Время от времени он сам ставит пластинку Тебальди и, слушая ее, понимает: в нем что-то меняется. Сердце его начинает биться в такт сердцу Мими – как это, наверное, происходило в 1944 году с отцом. Голос Тебальди возносится по огромной дуге, и как тогда он звал за собой душу отца, так теперь зовет его душу, понукая ее присоединиться в страстном парении к душе Мими.

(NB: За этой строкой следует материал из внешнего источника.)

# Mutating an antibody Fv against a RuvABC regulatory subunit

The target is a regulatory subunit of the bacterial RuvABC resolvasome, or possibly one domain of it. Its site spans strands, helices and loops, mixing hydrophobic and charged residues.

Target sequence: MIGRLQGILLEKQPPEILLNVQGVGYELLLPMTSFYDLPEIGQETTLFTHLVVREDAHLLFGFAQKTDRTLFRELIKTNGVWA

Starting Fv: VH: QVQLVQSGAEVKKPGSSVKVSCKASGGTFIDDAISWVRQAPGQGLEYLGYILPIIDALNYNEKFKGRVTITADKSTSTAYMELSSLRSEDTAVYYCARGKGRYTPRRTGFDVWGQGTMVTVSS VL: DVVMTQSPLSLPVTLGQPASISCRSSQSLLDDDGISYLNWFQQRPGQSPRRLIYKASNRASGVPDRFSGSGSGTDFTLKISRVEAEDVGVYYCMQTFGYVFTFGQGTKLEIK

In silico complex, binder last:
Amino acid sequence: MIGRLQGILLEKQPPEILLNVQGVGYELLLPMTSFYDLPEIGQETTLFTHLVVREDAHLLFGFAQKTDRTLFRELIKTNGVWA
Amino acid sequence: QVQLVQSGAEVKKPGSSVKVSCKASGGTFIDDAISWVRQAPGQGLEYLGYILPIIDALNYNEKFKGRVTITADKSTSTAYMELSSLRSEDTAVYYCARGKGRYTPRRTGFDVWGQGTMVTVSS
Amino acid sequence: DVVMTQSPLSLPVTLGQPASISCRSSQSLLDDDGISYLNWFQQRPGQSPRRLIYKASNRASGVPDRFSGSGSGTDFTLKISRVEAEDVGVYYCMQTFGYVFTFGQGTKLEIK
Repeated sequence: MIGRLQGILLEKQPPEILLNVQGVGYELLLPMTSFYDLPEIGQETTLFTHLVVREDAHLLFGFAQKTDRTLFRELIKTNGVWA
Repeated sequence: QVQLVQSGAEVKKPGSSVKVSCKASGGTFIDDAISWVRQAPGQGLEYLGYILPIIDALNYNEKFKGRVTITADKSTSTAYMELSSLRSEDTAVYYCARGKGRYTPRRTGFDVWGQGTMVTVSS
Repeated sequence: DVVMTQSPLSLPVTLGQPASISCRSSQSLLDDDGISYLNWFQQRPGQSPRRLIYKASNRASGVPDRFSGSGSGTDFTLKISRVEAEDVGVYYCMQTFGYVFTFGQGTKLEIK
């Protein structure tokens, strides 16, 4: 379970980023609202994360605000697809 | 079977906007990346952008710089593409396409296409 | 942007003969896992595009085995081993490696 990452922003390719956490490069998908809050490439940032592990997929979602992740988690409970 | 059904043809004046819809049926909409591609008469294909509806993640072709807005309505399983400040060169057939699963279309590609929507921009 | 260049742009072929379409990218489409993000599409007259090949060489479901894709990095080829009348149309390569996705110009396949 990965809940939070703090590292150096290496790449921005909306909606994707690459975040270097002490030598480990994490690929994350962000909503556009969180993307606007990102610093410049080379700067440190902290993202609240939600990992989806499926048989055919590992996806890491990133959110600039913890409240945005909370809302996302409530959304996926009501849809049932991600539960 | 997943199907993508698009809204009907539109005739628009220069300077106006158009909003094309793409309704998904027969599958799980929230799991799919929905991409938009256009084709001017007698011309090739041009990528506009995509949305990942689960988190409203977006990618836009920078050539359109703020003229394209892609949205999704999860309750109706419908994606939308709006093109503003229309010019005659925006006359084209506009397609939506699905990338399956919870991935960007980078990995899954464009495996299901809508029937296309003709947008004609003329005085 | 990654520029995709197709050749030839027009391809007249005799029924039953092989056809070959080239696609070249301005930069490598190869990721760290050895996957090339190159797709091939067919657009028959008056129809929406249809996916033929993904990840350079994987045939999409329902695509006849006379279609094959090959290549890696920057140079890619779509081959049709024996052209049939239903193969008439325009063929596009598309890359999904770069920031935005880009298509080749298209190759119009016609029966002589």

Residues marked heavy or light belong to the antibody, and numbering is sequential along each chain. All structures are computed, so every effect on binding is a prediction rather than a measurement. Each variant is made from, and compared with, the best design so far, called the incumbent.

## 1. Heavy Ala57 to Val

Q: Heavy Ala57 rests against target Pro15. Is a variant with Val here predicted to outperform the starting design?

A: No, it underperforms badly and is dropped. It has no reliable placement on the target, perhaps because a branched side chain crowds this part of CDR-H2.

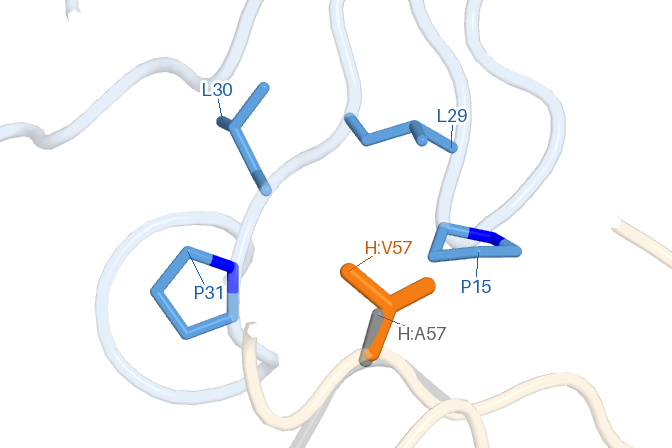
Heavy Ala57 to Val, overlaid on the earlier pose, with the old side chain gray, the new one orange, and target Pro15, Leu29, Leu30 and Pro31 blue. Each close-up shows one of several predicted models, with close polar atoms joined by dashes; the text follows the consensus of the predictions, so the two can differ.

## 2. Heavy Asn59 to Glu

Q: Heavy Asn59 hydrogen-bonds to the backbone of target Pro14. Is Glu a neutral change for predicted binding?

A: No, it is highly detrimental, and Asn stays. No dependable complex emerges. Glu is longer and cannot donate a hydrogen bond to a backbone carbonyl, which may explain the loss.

Что же с ним было не так все эти годы? Почему он не слышал Верди, Пуччини? Или правда еще и похуже: он слышал их, даже подростком, слышал и совершенно отчетливо ощущал зов Тебальди, но, поджимая чопорно губы, отказывался («А вот не желаю!») на него отвечать? «Да пропади она пропадом, ваша Тебальди, Италия, плотская любовь!» И если следом за ними отправится на помойку и его отец, значит так тому и быть надлежит!
О происходящем в душе отца он никакого понятия не имеет. Отец о себе ничего не рассказывает, дневника не ведет, писем не пишет. Один только раз, случайно, дверь приотворяется, чуть-чуть. Ему попадается на глаза воскресное приложение к «Аргус», именуемое «Образ жизни». Отец заполнил в этом приложении вопросник из разряда «да-нет», озаглавленный «Ваш личный показатель удовлетворения жизнью», и оставил его в своей комнате, на виду. Против третьего вопроса: «Многих ли представителей противоположного пола вы знали» – отец поставил галочку в графе «нет». Против четвертого: «Удовлетворяли вас отношения с противоположным полом?» – опять-таки «нет».
Из возможных двадцати баллов отец набрал шесть. Пятнадцать баллов, утверждает творец «Показателя», доктор медицины, доктор философии Рэй Шварц, автор популярнейшего руководства по саморазвитию «Как преуспеть в жизни и любви», означают, что респондент живет полной жизнью. А вот десять и ниже показывают, что ему необходимо обзавестись более позитивным мировоззрением, для чего первым делом надлежит вступить в какой-нибудь клуб по интересам или научиться танцевать.
Эфирные волны приносят в дом обличения по адресу коммунистических террористов и их закадычных дружков, недоумков из Всемирного совета церквей. Формулировки обличений могут день ото дня меняться, однако грозный их тон остается всегда одним и тем же. Тон этот знаком ему по вустерскому школьному детству – тогда всех учеников школы от мала до велика раз в неделю сгоняли в актовый зал на предмет промывания мозгов. Знаком настолько, что при первых звуках обличений в нем разгорается нутряная ненависть и рука его тянется к выключателю приемника.
Он – продукт ущербного детства, это стало ему ясно давным-давно; удивляет его то, что наихудший ущерб понес он не в уединении семейного дома, но вне такового, в школе.
Прочитав кое-какие труды по теории воспитания плюс сочинения голландских кальвинистов, он понял, что лежало в основе полученного им школьного образования. Назначение оного, уверяют Абрахам Кёйпер и его ученики, состоит в том, чтобы сформировать из ребенка прихожанина, гражданина и будущего родителя. Именно слово «сформировать» его и смущает. В вустерские школьные годы его учителя, сами сформированные последователями Кёйпера, изо всех сил трудились, формируя его и прочих их подопечных – формируя, как гончар формирует глиняный горшок, а он, прибегая к имевшимся в его распоряжении жалким, невразумительным средствам, противился им – противился тогда и противится теперь.